Right away you can see that no off-the-shelf system is going to make those decisions for you (and if they have, it means you’re handing over how you run your business to a software vendor).
Mind the gap
Secondly, you can see that when you go this broad, no single system is going to cover it all. If we narrow the scope of what we mean by ‘digital workplace’ then we omit some critical elements from our integration thinking. We create gaps in the user experience and the employees will fall between them.
For example, I reviewed the digital workplace of one client where the communication, collaboration and search elements had been well planned. However, HR had procured a learning management system (LMS) and felt that all they had to do to make it part of the digital workplace was to add a link on the intranet. What this meant was that none of the LMS content was indexed by the enterprise search. If somebody went to the intranet search box and typed “Project management methodology”, none of the LMS content would appear, so as an asset the LMS was under-utilised.
More encouragingly, some of the Office 365 add-on vendors are focusing more in integration with other employee service platforms. If this makes it easier to create cross-system dashboards and integrated alerts, then that is a positive step for digital workplace capabilities.

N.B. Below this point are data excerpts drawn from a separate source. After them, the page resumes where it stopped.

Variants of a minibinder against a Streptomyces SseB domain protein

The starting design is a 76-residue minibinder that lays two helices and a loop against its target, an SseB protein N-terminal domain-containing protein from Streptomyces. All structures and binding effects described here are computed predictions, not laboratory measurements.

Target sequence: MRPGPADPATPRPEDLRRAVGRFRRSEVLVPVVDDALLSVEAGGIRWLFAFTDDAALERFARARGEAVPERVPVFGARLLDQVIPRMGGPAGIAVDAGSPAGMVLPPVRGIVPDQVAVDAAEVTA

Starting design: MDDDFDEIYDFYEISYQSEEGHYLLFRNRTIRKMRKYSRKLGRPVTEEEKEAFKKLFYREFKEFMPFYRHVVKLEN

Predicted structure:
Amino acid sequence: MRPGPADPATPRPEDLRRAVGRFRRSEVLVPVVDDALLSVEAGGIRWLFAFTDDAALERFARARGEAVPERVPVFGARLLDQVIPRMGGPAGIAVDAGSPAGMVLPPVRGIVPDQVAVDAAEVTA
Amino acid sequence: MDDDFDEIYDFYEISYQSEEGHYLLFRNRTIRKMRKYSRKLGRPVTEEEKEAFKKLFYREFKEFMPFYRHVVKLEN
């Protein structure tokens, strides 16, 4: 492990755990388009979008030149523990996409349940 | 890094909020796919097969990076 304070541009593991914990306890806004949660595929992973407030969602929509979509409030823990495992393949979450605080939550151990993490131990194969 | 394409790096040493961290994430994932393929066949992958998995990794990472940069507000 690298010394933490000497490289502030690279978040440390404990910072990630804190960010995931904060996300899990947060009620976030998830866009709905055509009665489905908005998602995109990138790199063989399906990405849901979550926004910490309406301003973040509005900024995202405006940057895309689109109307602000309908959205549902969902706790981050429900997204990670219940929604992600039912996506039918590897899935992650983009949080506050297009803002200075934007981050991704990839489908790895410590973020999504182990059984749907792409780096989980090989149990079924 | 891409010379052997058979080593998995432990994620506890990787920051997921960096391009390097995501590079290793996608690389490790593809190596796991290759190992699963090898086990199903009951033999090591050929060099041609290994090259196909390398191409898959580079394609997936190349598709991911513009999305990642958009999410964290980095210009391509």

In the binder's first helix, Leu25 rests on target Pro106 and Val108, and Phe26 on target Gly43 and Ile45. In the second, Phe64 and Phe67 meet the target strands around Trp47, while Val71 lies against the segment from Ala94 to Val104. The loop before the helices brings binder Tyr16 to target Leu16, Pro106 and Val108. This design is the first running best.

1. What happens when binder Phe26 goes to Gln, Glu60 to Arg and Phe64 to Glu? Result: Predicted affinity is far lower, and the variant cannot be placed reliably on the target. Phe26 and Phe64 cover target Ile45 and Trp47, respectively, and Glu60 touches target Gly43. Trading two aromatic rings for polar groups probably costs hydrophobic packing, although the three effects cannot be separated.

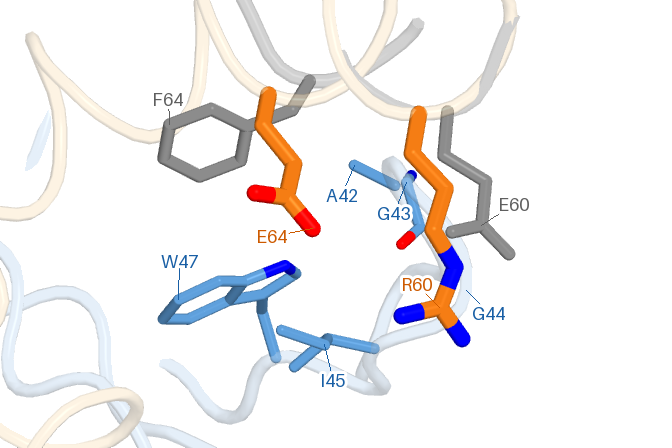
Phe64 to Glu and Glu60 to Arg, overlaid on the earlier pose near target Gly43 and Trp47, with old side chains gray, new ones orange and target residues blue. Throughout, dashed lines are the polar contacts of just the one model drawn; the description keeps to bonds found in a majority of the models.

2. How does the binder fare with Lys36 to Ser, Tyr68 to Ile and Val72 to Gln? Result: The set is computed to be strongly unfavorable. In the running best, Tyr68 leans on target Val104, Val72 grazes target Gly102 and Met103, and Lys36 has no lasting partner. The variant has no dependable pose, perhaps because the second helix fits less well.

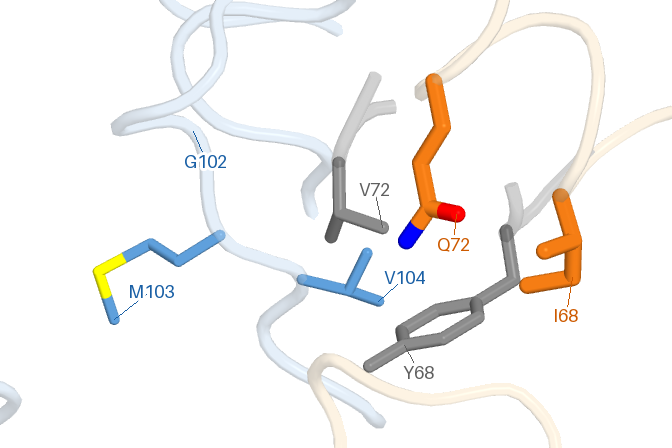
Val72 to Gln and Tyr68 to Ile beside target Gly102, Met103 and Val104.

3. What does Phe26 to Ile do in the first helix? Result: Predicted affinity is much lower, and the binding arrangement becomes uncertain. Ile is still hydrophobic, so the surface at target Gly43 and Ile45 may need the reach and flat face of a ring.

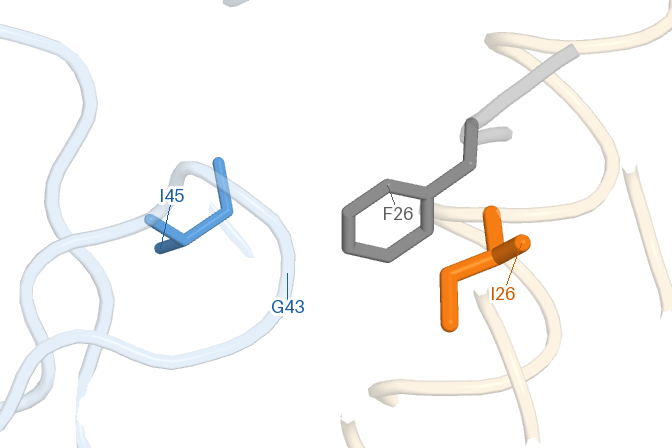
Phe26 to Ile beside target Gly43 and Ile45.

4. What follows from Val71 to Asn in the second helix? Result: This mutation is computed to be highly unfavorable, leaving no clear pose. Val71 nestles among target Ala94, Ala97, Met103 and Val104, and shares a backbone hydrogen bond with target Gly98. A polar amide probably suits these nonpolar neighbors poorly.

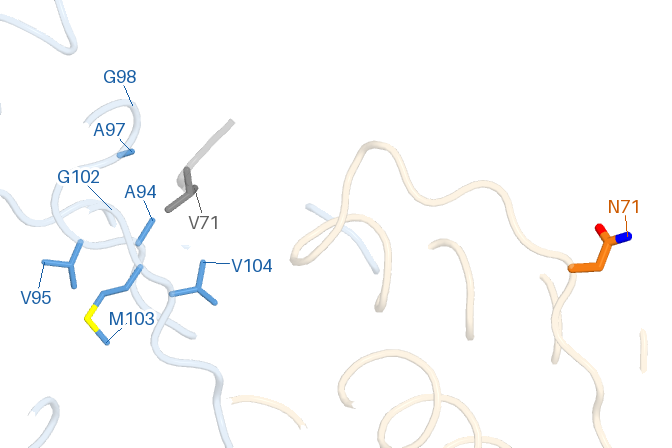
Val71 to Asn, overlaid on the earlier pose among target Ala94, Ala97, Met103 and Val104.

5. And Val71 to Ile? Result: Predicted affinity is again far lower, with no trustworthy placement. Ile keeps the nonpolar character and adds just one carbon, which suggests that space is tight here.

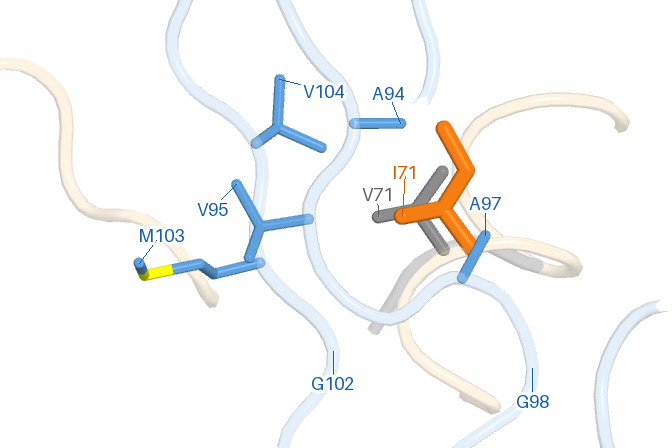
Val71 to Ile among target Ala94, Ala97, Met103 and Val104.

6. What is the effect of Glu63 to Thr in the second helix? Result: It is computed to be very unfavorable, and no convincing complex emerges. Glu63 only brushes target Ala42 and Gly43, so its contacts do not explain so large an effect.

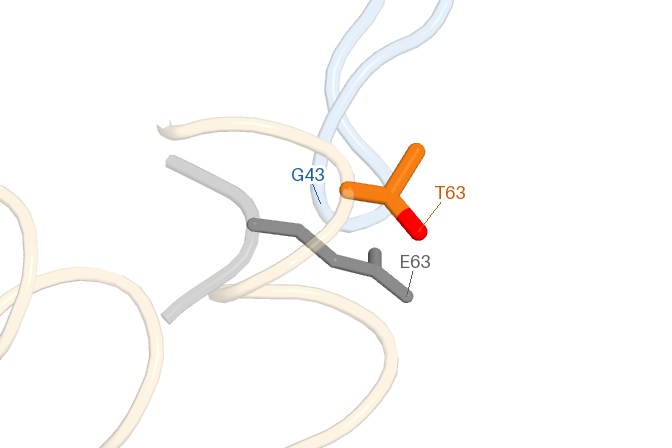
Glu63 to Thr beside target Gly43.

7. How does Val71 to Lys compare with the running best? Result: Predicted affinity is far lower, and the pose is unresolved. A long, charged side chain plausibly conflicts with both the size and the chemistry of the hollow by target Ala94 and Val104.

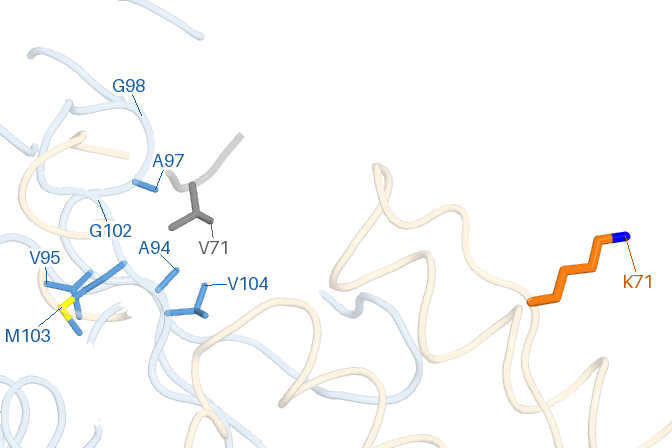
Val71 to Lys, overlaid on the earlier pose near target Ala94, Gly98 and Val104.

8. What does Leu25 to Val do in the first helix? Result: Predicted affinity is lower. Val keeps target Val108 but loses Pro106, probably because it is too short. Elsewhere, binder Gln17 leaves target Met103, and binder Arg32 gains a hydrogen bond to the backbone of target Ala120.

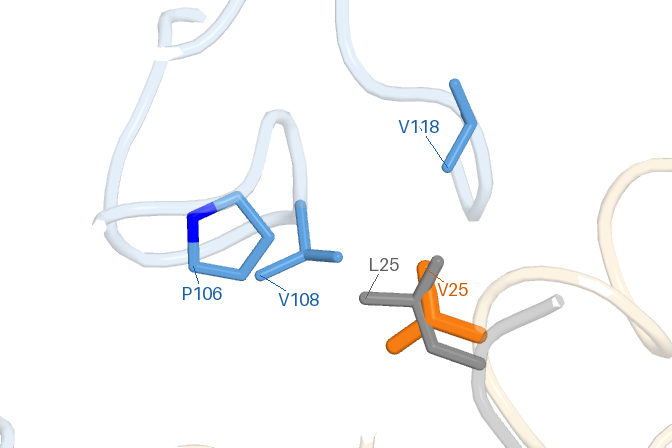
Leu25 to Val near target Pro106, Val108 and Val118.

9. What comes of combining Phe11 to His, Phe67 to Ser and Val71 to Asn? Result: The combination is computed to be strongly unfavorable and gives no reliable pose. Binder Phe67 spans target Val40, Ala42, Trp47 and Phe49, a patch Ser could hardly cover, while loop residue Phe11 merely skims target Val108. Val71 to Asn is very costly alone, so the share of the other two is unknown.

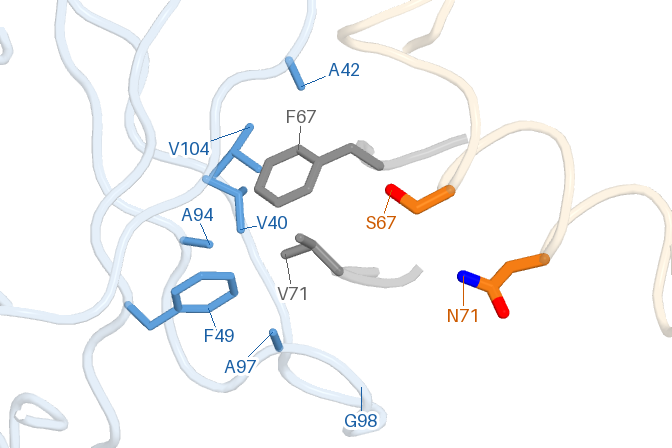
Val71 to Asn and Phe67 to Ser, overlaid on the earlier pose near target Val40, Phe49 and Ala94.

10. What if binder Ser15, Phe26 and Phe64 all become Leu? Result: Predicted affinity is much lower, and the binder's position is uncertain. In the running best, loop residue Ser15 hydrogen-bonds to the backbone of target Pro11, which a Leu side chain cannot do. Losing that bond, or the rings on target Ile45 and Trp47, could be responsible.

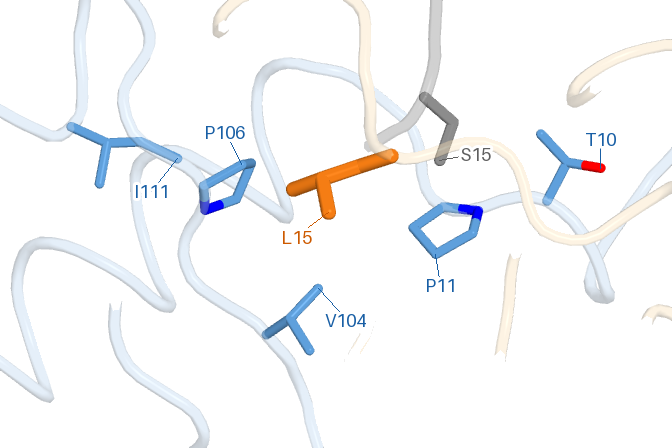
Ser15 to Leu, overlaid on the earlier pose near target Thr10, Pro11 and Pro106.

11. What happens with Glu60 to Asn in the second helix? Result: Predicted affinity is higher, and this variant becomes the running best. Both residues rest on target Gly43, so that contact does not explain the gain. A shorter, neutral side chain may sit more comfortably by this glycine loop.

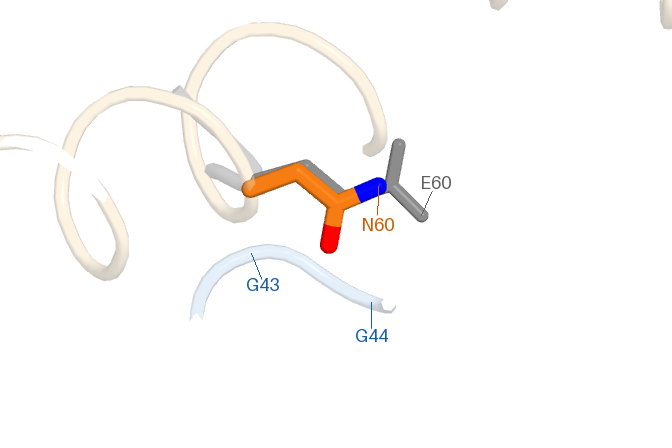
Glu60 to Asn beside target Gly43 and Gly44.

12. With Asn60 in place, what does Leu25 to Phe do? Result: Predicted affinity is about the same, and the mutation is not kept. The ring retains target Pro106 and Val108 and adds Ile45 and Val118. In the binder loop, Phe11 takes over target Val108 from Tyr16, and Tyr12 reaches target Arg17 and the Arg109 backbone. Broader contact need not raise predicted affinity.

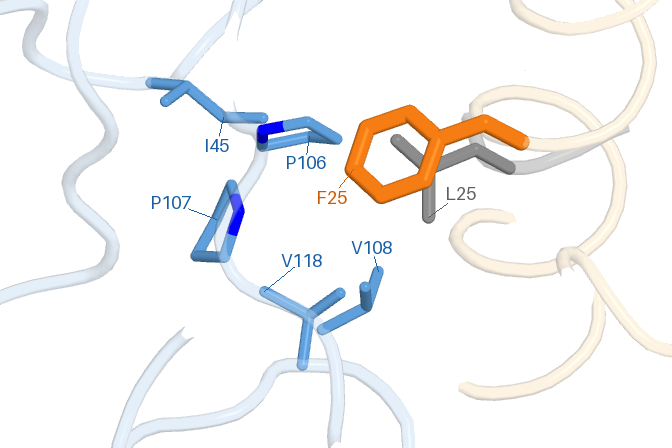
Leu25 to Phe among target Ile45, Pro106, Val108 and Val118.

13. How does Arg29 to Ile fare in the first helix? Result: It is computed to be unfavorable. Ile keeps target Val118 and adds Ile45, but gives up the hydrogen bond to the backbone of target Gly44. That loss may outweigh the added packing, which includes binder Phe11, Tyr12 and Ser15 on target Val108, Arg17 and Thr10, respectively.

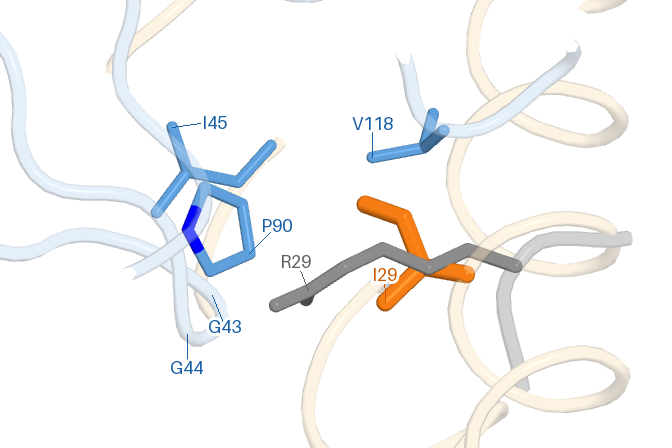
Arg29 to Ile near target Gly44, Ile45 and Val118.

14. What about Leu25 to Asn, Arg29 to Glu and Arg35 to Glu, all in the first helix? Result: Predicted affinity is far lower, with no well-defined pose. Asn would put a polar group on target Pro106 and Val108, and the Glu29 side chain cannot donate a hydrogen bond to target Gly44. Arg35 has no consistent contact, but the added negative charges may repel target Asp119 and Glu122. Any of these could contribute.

You still need to run the show
There’s another side to the risk of viewing a digital workplace as a product, and that’s that the management side will be under-resourced. Financially, it is tempting to focus on the technology side of the equation because it is much more tangible. Most financial models favour hard costs and tangible outcomes. In cognitive-bias speak, this is known as the ‘availability heuristic’ – our decisions are unduly influenced by the knowledge that if we don’t have the software, nothing will happen.
To overcome this, our planning needs instead to focus on the desired outcome. For example, if the outcome we want is to replicate good practice between teams, then the focus shifts away from the information sharing software and concentrates instead on the knottier issue of how to get people to share practice, to understand it and act on it.
When you attend to the outcomes, it may well turn out that 70% or more of the cost to achieve to actual goal is about people and processes rather than the technology. The benefits can be enormous, but sadly there’s no app for that.